Application of electric foot shock induced the phosphorylation of KCNQ2 at T217, NR1 at S890 and MARCKS at S152/156, whereas preinjection of M1R antagonist VU0255035 suppressed the phosphorylation of these proteins (Figure 2A-E). The immunofluorescence intensity of P-KCNQ2 and the number of P-KCNQ2 T217-positive cells were increased in the NAc by electric foot shock (Figure 2G-H). Taken together, these results indicated that aversive stimulus enhanced the phosphorylation of KCNQ2 at T217 in MSNs of the NAc.

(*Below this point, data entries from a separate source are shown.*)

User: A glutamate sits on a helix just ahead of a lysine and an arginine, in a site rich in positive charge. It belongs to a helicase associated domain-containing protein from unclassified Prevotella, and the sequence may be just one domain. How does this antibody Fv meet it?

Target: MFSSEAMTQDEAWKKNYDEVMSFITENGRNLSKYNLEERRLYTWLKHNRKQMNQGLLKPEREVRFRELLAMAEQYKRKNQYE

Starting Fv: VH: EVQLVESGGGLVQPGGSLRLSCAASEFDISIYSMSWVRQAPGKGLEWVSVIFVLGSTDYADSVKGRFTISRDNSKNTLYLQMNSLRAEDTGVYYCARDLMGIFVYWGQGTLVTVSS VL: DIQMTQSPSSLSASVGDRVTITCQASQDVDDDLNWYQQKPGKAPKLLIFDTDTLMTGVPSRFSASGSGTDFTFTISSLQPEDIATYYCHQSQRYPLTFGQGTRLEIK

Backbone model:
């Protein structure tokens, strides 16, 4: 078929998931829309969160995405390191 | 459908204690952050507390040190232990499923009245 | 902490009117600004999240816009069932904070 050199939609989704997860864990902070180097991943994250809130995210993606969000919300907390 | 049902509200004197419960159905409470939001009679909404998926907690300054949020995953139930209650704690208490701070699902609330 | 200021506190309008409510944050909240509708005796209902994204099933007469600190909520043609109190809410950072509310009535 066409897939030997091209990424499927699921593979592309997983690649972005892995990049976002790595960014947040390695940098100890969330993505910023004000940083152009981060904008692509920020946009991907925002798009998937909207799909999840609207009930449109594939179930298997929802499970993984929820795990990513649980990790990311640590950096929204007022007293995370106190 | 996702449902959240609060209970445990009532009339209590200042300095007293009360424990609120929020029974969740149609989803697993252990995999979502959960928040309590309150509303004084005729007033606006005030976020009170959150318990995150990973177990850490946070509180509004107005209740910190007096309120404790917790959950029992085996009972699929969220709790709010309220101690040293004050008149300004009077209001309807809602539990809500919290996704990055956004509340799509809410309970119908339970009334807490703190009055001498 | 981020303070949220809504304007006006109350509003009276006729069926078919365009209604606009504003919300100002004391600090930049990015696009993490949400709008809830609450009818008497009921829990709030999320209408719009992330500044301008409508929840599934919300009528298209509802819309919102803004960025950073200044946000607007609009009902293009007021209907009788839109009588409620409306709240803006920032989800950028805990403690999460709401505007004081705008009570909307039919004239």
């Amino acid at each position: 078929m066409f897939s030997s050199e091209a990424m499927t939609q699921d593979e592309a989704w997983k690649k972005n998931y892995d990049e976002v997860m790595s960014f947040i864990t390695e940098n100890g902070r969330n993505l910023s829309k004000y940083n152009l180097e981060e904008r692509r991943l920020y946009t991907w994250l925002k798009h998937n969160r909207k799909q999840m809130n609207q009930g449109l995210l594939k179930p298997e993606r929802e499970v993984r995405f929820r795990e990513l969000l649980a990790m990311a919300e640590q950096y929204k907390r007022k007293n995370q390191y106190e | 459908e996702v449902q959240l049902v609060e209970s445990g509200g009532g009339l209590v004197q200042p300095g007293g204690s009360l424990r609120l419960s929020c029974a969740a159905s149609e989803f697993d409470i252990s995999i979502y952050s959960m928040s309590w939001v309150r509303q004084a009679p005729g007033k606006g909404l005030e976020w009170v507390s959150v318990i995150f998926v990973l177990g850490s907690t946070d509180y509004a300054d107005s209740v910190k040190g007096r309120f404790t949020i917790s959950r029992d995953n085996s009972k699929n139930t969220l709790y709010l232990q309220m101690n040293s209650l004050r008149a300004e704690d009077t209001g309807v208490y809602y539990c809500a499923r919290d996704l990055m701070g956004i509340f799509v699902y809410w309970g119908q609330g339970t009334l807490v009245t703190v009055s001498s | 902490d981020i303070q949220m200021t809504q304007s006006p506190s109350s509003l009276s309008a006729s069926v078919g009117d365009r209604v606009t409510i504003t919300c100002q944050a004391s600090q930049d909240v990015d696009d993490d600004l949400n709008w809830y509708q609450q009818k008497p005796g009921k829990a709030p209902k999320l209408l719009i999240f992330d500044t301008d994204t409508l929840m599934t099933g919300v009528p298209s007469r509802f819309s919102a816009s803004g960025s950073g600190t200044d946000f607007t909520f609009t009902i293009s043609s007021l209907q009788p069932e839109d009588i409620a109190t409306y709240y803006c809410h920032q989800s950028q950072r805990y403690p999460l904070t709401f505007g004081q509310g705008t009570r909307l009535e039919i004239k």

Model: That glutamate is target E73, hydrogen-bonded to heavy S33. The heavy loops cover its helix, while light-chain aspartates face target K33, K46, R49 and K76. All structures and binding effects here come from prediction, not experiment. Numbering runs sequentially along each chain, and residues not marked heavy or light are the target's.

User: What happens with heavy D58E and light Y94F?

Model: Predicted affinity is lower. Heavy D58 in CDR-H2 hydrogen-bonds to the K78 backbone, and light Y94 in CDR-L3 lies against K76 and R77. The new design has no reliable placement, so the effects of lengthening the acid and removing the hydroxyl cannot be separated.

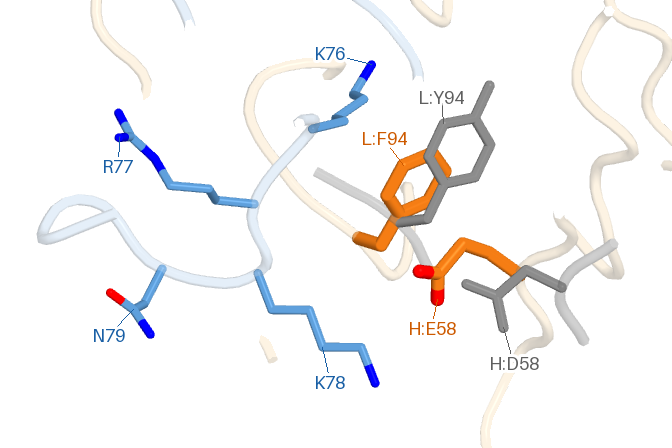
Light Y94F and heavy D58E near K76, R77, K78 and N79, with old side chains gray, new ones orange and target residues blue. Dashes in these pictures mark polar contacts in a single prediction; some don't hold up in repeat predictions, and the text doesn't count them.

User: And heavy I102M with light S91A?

To investigate the role of KCNQ2 in aversive learning, KCNQ2-cKO mice were employed in a motivated passive avoidance test with electric foot shock. In the passive avoidance test, step-through latency was recorded in the test session 24 h after the training session, where electric foot shock was applied. Compared with the control mCherry injection, knockout of Kcnq2 in the NAc significantly increased the step-through latency (Figure 3A-B). These results indicated that conditional deletion of Kcnq2 facilitated aversive learning and suggested that KCNQ2 negatively regulated aversive behavior.

【Conclusions】
In this study, we found that PKC directly phosphorylates KCNQ2 at T217 in response to muscarinic stimulation (Figure 1 and 2) and conditional deletion of KCNQ2 in the NAc enhanced electric foot shock-induced aversive learning (Figure 3). PKC participates in muscarinic receptor-mediated inhibition of KCNQ channel activity. Thus, muscarinic signaling likely inhibits the M-current and increases the neuronal excitability of MSNs in the NAc through the phosphorylation of KCNQ2 at T217 by PKC for aversive learning. T217 is located at the large intracellular domain named the S4–S5 linker region of KCNQ2, which plays a critical role in the regulation of voltage-gated channel activity. Phosphatidylinositol-4,5 bisphosphate (PIP2) interacts with the S4–S5 linker region and increases the current amplitude and voltage sensitivity of the KCNQ2 channel. Thus, it is conceivable that adding a phosphate moiety to the S4-S5 linker region by phosphorylation at T217 prevents the interaction with PIP2. KCNQ2 Phosphorylation may reduce the M current by modulating the PIP2 affinity, thereby increasing neuronal firing.